In the material below, find every line with "incumbent" and pull it out.

▸ RECORDS FOR THIS EXERCISE:
------------------------------------------------

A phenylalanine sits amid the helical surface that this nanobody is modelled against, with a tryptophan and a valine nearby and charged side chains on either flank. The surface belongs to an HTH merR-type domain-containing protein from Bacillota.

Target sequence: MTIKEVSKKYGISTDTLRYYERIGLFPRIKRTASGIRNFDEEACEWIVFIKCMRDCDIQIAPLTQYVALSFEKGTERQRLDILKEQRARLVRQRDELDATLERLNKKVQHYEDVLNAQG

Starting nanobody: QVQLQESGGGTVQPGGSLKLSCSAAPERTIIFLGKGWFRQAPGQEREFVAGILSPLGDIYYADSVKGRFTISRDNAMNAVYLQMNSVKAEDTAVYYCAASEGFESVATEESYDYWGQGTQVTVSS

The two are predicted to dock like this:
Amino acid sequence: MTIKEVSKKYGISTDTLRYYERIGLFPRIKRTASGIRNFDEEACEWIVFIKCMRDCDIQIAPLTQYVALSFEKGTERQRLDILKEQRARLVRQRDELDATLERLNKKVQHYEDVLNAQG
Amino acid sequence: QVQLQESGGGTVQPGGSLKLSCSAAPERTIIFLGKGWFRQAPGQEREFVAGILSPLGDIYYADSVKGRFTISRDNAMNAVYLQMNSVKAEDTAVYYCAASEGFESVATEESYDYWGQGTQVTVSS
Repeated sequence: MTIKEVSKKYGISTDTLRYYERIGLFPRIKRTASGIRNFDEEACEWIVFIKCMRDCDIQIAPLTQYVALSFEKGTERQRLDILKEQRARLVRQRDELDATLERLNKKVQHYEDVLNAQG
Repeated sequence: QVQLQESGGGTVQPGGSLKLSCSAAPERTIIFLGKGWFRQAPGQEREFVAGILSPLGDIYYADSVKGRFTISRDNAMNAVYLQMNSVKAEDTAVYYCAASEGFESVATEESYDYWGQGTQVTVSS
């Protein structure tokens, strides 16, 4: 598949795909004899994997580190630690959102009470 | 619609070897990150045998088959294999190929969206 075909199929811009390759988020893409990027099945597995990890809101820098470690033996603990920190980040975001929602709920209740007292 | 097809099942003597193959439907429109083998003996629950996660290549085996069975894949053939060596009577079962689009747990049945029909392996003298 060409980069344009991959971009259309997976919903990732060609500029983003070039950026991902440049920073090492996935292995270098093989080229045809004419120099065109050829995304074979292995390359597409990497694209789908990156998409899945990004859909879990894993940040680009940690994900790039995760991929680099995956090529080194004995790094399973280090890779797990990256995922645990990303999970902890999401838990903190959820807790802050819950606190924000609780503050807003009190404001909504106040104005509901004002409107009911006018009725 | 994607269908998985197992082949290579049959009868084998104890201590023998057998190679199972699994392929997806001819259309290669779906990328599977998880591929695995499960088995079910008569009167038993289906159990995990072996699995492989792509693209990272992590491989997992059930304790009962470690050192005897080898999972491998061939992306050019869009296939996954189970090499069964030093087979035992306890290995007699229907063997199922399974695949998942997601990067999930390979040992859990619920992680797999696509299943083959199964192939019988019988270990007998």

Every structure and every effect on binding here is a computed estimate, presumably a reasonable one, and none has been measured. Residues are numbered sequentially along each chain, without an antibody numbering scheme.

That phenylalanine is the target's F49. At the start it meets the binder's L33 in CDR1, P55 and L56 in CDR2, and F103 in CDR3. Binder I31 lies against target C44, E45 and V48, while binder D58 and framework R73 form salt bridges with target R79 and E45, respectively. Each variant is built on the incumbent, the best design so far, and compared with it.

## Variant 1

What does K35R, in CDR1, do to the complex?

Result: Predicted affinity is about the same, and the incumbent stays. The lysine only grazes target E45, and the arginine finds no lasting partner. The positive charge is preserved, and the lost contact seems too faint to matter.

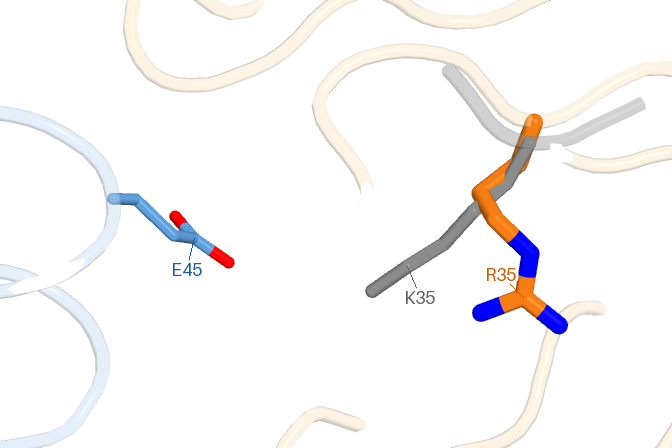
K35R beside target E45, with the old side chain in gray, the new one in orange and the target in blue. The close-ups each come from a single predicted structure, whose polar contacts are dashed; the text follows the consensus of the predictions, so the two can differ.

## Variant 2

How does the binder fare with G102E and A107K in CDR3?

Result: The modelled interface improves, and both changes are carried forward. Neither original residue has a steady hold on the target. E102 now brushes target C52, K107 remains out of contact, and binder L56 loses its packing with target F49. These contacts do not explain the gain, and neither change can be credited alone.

------------------------------------------------

▸ EXPECTED ANSWER:
That phenylalanine is the target's F49. At the start it meets the binder's L33 in CDR1, P55 and L56 in CDR2, and F103 in CDR3. Binder I31 lies against target C44, E45 and V48, while binder D58 and framework R73 form salt bridges with target R79 and E45, respectively. Each variant is built on the incumbent, the best design so far, and compared with it.
Result: Predicted affinity is about the same, and the incumbent stays. The lysine only grazes target E45, and the arginine finds no lasting partner. The positive charge is preserved, and the lost contact seems too faint to matter.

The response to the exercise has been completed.